The quote below is from Chapter 1 of “The Power of Myth,” the compiled transcripts of conversations between Campbell and Bill Moyers in 1985-86.  These video interviews were edited into the subsequent PBS series of the same name.  I’m not sure, but I suspect this book version includes some material not included in the series as aired. 

Campbell:

…People say that what we’re all seeking is a meaning for life.  I don’t think that’s what we are really seeking. I think that what we’re seeking is an experience of being alive, so that our life experiences on the purely physical plane will have resonances within our own innermost being and reality, so that we actually feel the rapture of being alive. (Joseph Campbell, with Bill Moyers, “The Power of Myth.” Doubleday 1988.)

Campbell’s statement approaches Point 3 in my response to Michael Weise, regarding my post on Armstrong’s “History of God.”  He’s not quite saying the same thing, but we’re converging. 

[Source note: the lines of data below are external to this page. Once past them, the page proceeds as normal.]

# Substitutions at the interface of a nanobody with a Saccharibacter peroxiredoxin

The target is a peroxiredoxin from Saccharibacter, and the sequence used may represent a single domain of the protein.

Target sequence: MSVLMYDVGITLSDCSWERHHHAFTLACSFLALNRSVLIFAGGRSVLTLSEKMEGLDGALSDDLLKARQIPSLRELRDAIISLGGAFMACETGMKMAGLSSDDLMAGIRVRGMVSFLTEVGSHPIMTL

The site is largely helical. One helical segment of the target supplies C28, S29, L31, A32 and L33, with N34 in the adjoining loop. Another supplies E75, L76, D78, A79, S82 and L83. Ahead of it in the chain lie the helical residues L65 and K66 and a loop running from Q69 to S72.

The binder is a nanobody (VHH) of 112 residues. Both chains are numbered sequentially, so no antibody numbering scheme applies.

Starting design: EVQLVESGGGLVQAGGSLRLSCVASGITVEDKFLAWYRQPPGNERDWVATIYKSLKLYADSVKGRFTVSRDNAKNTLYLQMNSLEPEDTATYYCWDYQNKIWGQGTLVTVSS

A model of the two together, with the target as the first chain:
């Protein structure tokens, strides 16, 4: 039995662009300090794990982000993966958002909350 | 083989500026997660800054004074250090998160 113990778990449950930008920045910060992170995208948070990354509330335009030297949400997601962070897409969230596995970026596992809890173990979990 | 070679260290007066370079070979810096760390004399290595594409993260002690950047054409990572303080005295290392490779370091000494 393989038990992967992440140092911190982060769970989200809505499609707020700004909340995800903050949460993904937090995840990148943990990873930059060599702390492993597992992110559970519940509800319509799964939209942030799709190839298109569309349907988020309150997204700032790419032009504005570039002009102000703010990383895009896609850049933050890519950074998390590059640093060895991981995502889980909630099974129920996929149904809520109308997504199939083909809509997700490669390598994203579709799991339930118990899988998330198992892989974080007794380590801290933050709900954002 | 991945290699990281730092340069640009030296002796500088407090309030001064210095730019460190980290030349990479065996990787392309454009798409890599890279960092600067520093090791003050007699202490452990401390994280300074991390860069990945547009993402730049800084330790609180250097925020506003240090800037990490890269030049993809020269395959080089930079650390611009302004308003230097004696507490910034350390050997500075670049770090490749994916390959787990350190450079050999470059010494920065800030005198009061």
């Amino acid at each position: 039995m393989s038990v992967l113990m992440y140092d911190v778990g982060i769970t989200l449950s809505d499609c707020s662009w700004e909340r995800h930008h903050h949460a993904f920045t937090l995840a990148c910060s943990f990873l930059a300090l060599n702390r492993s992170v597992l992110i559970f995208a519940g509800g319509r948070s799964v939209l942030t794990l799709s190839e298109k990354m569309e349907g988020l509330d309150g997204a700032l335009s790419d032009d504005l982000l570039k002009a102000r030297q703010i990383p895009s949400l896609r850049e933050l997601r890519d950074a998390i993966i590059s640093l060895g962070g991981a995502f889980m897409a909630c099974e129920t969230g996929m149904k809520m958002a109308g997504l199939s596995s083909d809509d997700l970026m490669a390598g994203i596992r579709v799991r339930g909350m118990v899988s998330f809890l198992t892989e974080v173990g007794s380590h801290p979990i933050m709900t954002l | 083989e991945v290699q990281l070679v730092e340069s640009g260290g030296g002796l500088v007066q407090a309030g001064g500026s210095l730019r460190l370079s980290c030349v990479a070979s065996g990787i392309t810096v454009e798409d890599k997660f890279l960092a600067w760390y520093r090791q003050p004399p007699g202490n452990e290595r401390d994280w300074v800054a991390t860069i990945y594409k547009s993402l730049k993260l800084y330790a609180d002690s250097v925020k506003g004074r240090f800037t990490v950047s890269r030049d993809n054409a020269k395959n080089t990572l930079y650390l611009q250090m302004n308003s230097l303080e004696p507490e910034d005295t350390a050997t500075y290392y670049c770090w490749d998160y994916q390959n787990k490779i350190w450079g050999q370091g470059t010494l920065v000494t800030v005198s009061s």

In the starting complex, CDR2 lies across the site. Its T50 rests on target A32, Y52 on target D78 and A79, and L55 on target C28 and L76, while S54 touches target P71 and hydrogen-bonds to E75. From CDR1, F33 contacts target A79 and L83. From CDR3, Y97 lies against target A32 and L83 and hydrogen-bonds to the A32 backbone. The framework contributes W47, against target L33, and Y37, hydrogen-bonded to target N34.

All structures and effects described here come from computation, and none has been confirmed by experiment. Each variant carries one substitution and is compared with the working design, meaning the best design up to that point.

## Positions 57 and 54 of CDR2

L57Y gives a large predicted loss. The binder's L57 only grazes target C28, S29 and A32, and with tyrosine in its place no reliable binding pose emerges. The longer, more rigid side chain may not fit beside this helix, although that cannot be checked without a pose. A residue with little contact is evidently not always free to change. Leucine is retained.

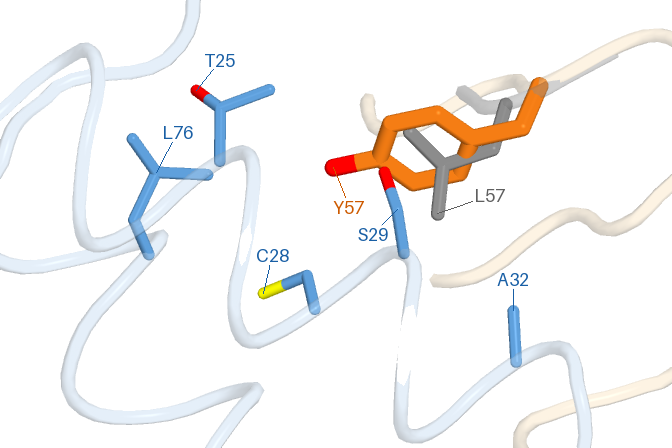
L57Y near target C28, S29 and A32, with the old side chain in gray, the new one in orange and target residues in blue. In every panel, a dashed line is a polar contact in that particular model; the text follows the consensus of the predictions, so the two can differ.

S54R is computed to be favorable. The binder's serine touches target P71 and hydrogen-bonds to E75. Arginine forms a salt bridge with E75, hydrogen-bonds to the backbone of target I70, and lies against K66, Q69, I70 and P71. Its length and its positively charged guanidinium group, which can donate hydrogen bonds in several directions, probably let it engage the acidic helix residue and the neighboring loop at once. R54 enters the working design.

But the fundamental insight I gain from Campbell’s quote is a vision of the vast majority of human beings I see around me, going through motions of each day, filling it with activity from rising to sleeping. And yet, you get the sense that so much of it is displacement activity, the kind of restless pacing of an animal in a cage.  Few ever reach “the rapture of being alive.”  And, thinking about it, maybe that is the real issue I have with organized or dogmatic religions.  They give us an excuse for not seeking more.